Bleeding diathesis in Noonan syndrome: is acquired von Willebrand syndrome the clue?

INTRODUCTION

Noonan syndrome (NS) is characterized by dysmorphic facies, short stature and congenital heart defects. Various haemostatic disorders have been described in NS patients, but not all were related to bleeding, which itself is present in up to 65%. Several subgroups of NS - especially those with PTPN11 mutation - are associated with pulmonary stenosis. As it is known that some heart defects are prone to a shear stress related destruction of the von Willebrand factor as an important haemostatic component, we aimed to find out, whether the pulmonary stenosis could be responsible for such a mechanism in NS patients.
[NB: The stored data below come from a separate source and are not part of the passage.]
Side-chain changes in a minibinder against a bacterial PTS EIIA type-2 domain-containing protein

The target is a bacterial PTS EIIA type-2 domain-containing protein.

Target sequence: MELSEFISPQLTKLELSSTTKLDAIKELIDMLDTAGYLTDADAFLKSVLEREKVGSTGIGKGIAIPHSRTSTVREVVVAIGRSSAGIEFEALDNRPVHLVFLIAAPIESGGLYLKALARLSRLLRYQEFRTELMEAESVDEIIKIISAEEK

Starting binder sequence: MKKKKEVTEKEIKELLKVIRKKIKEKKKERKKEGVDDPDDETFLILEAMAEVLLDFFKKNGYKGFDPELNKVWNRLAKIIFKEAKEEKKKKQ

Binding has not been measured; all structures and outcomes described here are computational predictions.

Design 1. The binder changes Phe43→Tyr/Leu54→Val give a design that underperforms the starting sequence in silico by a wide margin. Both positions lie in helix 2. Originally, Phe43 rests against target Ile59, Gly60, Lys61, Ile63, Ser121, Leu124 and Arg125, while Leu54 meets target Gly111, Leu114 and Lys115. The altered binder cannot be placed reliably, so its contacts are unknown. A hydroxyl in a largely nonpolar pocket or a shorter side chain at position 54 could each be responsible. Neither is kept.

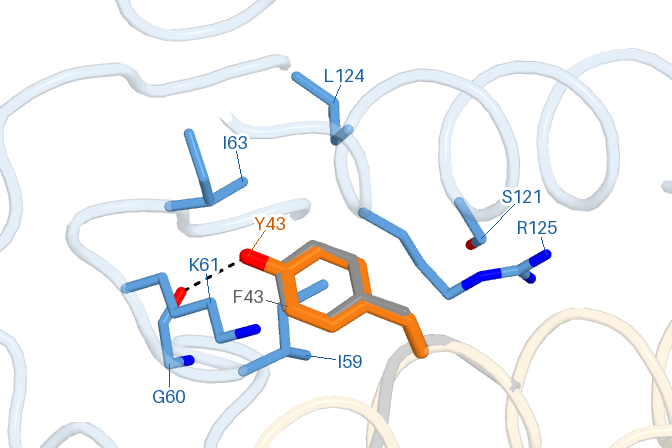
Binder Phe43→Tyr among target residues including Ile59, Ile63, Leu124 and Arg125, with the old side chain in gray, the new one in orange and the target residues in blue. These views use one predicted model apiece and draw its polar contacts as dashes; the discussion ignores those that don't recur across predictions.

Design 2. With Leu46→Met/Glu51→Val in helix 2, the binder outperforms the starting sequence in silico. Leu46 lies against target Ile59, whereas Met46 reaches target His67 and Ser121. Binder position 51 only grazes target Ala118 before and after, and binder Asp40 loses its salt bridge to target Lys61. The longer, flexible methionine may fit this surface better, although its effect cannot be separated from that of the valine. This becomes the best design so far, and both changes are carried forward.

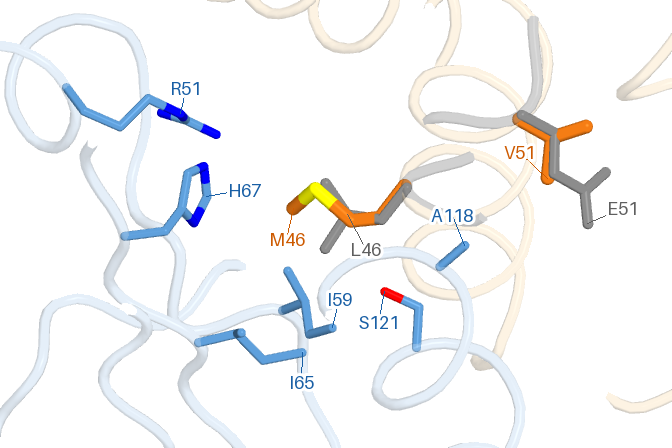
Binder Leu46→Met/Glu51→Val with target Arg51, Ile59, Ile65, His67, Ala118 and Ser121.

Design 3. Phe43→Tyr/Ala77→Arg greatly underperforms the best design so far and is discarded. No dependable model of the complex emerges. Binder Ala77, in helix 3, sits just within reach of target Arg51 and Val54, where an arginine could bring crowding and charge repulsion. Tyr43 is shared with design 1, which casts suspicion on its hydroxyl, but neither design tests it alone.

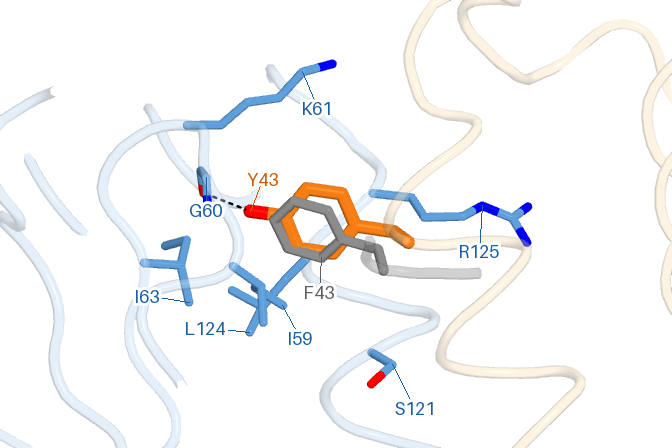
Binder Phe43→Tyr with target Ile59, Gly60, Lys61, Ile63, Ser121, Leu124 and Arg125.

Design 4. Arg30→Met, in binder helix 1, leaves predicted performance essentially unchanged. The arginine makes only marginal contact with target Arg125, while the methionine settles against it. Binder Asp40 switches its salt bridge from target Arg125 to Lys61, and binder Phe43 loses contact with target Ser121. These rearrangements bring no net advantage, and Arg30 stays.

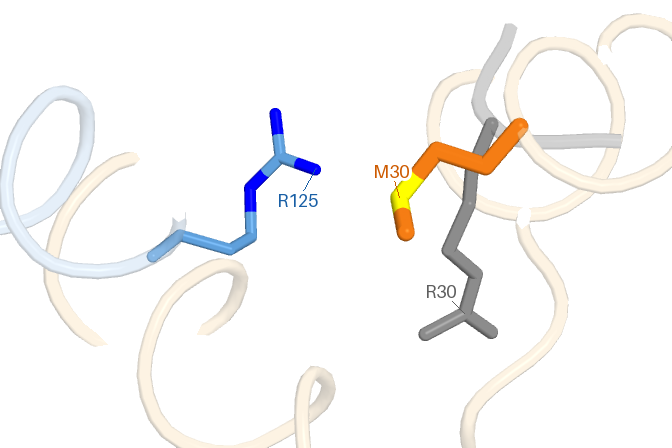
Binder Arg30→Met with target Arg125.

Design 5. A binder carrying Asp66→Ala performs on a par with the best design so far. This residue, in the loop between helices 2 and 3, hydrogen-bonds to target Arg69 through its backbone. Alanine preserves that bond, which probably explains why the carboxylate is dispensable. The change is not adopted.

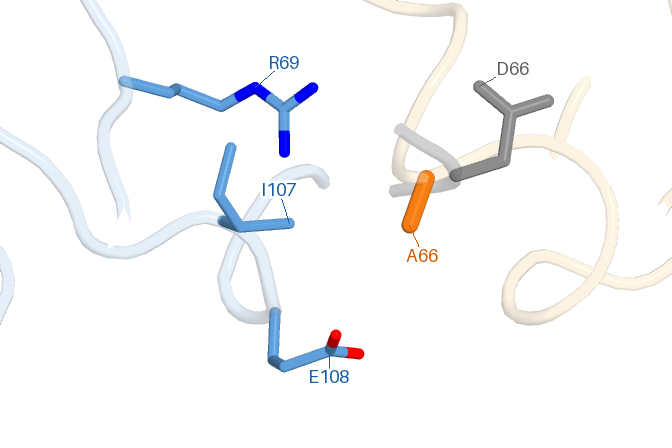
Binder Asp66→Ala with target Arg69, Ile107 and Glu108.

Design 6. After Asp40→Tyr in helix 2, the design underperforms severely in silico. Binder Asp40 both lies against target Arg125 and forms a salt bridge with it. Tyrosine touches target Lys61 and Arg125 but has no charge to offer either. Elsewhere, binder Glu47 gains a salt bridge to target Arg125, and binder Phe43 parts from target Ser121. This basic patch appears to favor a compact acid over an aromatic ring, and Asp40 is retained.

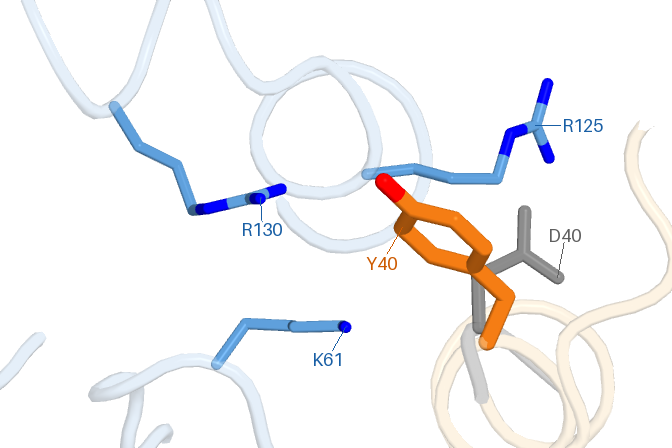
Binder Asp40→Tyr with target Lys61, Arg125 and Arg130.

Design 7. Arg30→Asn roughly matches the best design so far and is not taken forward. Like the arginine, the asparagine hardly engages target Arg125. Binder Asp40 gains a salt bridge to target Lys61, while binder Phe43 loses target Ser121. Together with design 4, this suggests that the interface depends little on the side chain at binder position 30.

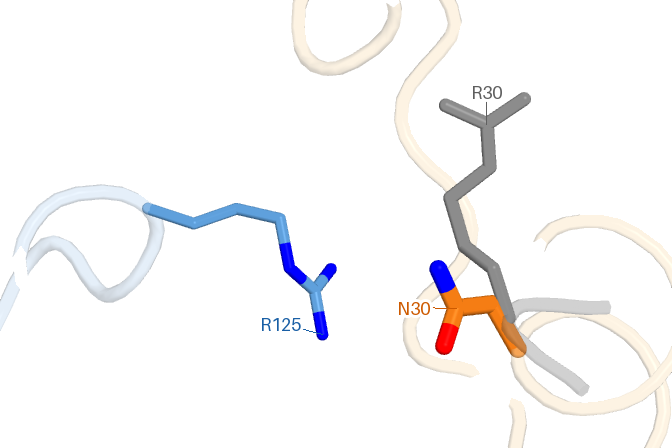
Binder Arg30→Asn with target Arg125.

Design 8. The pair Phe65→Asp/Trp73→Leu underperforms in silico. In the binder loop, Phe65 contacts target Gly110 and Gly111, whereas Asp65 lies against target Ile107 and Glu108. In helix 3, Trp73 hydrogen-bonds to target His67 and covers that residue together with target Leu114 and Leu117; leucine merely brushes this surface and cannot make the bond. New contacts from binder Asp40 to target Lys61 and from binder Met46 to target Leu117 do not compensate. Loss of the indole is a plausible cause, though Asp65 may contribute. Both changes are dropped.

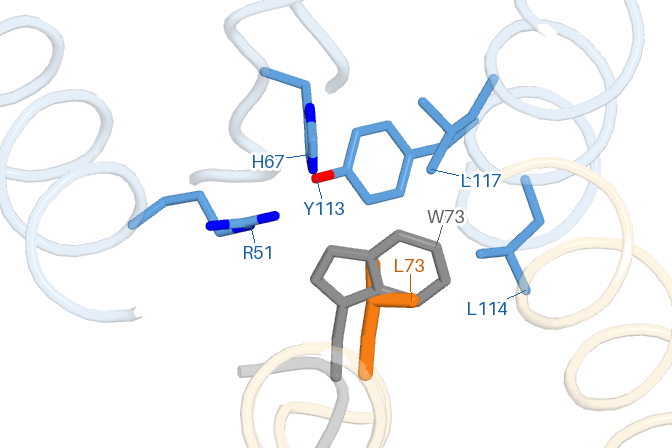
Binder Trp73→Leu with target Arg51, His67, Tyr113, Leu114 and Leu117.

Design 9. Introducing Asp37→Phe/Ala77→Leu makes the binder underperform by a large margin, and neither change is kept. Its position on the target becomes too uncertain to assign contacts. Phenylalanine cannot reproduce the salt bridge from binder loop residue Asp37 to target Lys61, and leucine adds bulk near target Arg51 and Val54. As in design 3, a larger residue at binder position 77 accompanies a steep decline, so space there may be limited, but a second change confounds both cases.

PATIENTS, METHODS AND RESULTS: We investigated the haemostatic system in 15 children with genetically proven NS (14 with PTPN11, one with SOS1 mutation). Platelet count, basic coagulation parameters, fibrinogen and antithrombin were normal in all patients, none had a relevant reduction of coagulation factor activities. Five patients had pulmonary valve stenosis with systolic gradients>60 mmHg. In three of them a deficiency of the high molecular weight multimers and a pathologic collagen-binding capacity were detected, suggesting acquired von Willebrand syndrome. Nine of our patients indicated a relevant bleeding diathesis and complained of easy bruising, three reported spontaneous gum bleeding.

IN CONCLUSION

the destruction of the von Willebrand factor could explain the bleeding in some of the NS patients with pulmonary valve stenosis. Our finding is of clinical relevance since most of these patients require either interventional cardiac catheterization or open heart surgery which may be complicated by the haemorrhagic tendency.